● Problem requirements: Beneath this line are entries. Copy the range from the line with "Binder p.Phe54Tyr, with" to the line with "## Trial 3: p.Asp24Gly + p.Glu50Gln", ends included, exactly; leave pictures out.

● Records supplied:
-.-.-

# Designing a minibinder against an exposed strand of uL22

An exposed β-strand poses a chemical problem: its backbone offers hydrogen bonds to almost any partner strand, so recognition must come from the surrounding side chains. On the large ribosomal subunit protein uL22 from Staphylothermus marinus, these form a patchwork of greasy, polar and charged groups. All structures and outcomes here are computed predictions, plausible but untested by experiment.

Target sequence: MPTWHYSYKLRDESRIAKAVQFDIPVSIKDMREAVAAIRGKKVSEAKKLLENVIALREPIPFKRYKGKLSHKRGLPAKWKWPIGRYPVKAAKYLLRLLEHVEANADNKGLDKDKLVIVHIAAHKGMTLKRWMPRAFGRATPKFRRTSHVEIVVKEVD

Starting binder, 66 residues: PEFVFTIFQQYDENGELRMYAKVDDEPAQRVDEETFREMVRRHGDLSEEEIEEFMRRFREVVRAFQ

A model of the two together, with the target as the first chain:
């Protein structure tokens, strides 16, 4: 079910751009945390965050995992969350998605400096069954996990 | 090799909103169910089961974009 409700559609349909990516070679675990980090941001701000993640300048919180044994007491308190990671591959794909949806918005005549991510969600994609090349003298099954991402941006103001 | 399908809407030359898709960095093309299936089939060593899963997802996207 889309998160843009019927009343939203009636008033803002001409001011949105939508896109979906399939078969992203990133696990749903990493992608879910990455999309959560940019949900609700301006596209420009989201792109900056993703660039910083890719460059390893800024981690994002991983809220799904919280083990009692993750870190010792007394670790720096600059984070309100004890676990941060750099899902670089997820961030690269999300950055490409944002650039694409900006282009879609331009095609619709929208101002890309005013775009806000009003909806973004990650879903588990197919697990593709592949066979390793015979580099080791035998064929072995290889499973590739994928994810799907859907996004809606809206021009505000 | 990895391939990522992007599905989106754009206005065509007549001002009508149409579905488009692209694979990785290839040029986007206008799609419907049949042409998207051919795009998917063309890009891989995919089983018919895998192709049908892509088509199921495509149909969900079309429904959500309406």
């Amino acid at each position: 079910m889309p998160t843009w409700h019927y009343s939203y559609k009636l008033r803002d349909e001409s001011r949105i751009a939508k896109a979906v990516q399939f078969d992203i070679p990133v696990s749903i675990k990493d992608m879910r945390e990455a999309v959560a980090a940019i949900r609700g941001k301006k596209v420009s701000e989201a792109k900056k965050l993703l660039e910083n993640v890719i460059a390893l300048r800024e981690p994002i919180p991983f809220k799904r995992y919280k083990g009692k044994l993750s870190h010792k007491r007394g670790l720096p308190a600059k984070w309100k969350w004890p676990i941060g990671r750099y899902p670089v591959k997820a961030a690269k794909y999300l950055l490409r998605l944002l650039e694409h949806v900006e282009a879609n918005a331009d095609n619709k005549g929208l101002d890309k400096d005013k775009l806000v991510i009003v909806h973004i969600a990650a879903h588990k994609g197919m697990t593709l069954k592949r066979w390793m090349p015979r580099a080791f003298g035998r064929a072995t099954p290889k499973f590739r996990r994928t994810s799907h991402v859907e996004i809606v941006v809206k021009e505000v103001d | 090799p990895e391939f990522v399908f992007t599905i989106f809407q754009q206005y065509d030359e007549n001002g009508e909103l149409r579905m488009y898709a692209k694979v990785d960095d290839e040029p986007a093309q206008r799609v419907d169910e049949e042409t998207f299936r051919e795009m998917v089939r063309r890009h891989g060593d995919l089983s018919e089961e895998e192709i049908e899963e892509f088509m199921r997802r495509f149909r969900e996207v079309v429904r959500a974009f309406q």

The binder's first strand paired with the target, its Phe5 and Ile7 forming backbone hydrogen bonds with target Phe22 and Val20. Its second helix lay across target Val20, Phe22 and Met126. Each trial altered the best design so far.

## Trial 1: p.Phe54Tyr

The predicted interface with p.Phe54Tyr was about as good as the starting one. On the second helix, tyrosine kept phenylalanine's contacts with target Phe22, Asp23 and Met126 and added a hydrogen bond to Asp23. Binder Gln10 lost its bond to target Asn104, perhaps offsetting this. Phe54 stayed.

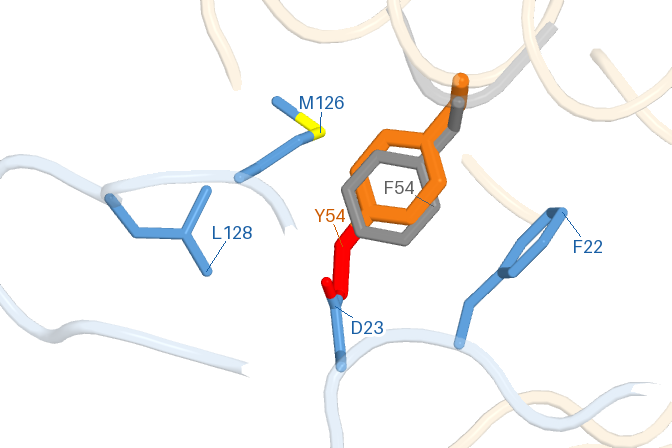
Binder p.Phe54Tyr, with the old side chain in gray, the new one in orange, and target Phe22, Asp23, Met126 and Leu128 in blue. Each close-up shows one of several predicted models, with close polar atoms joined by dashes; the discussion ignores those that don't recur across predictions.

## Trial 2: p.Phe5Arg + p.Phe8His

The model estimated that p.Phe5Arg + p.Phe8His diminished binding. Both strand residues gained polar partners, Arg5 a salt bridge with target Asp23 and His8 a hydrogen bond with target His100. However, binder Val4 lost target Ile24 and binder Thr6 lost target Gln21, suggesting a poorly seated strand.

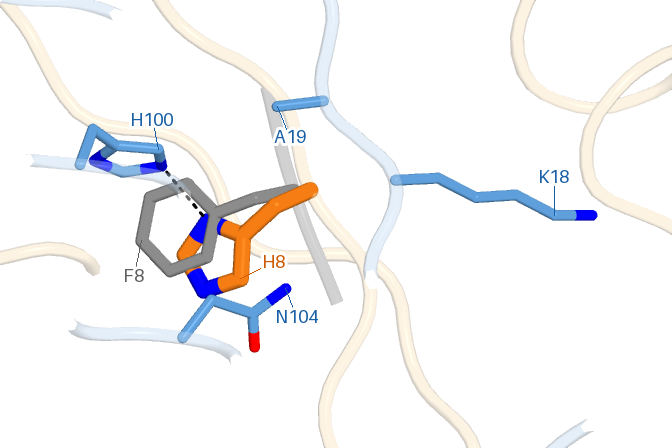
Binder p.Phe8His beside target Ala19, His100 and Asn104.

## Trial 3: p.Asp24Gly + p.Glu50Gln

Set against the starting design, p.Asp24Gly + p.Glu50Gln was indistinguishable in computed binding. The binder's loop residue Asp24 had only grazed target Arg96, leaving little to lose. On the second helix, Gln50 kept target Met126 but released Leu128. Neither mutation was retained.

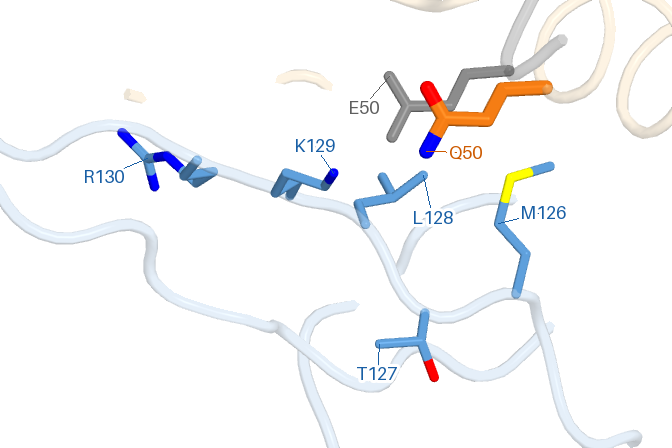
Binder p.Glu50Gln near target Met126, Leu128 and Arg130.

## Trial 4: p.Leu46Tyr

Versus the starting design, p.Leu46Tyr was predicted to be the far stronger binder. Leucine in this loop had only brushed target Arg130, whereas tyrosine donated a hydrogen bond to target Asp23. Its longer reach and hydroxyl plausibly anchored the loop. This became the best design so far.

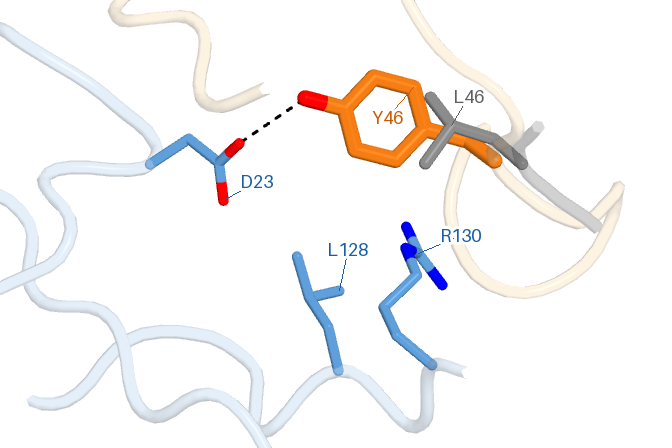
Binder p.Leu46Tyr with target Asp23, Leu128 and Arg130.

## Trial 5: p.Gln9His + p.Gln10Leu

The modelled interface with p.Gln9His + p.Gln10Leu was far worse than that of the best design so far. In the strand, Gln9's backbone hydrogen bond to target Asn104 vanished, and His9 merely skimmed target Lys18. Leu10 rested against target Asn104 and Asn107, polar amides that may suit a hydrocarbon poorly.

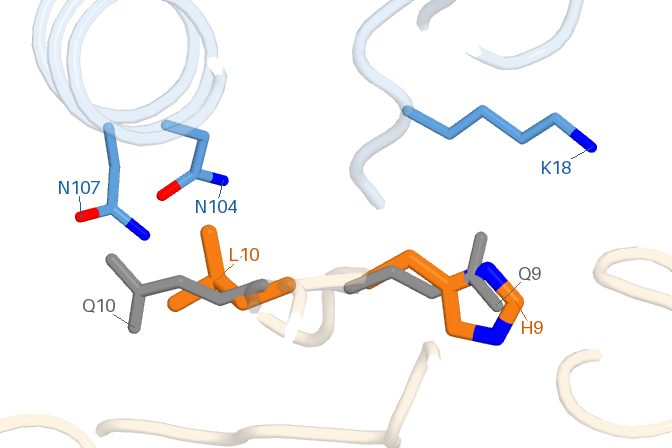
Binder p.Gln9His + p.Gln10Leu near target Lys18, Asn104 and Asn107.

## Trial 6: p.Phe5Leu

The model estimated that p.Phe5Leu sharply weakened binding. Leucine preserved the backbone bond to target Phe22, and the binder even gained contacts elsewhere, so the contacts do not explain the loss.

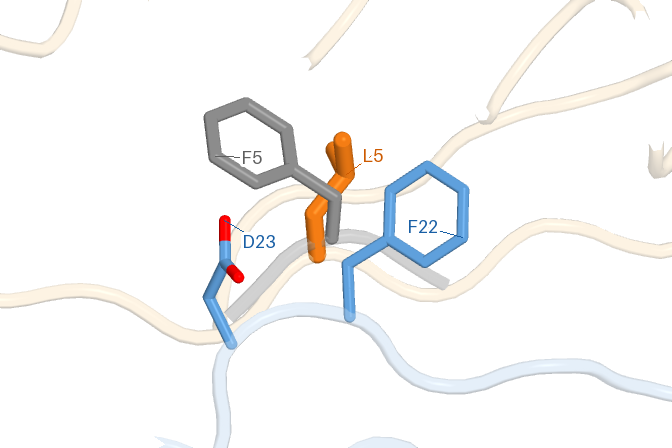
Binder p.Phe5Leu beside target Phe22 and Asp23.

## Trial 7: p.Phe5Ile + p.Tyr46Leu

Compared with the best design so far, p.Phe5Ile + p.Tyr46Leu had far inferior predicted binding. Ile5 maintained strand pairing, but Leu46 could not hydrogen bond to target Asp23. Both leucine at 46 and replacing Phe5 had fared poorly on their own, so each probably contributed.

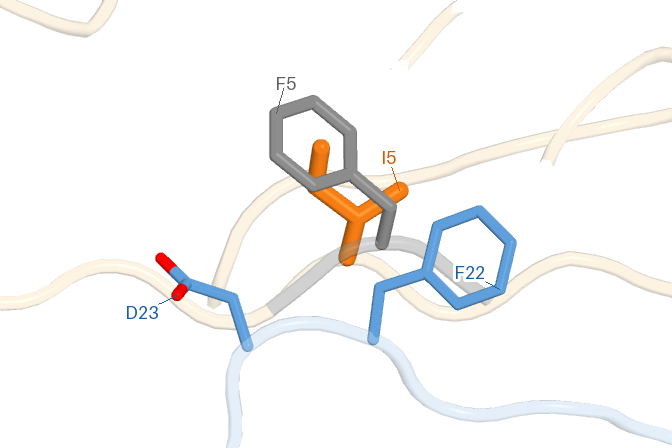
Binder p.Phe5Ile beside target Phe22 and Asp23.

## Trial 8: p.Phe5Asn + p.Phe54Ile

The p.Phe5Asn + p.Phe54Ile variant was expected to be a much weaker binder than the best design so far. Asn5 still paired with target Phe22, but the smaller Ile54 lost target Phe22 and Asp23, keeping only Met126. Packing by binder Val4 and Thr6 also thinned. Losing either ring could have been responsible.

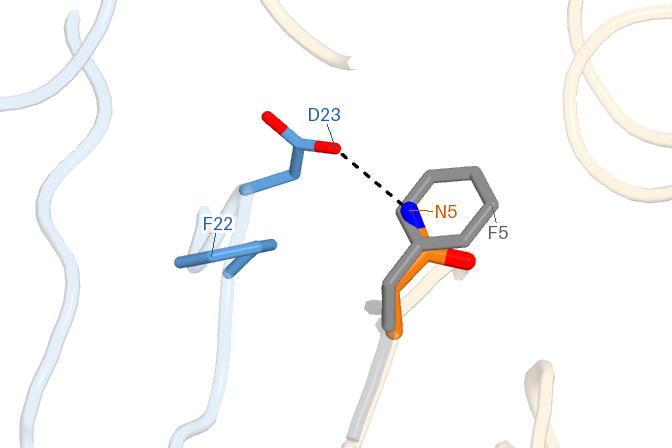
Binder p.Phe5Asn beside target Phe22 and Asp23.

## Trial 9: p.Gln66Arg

-.-.-

● Result for this exercise:
Binder p.Phe54Tyr, with the old side chain in gray, the new one in orange, and target Phe22, Asp23, Met126 and Leu128 in blue. Each close-up shows one of several predicted models, with close polar atoms joined by dashes; the discussion ignores those that don't recur across predictions.

## Trial 2: p.Phe5Arg + p.Phe8His

The model estimated that p.Phe5Arg + p.Phe8His diminished binding. Both strand residues gained polar partners, Arg5 a salt bridge with target Asp23 and His8 a hydrogen bond with target His100. However, binder Val4 lost target Ile24 and binder Thr6 lost target Gln21, suggesting a poorly seated strand.

Binder p.Phe8His beside target Ala19, His100 and Asn104.

## Trial 3: p.Asp24Gly + p.Glu50Gln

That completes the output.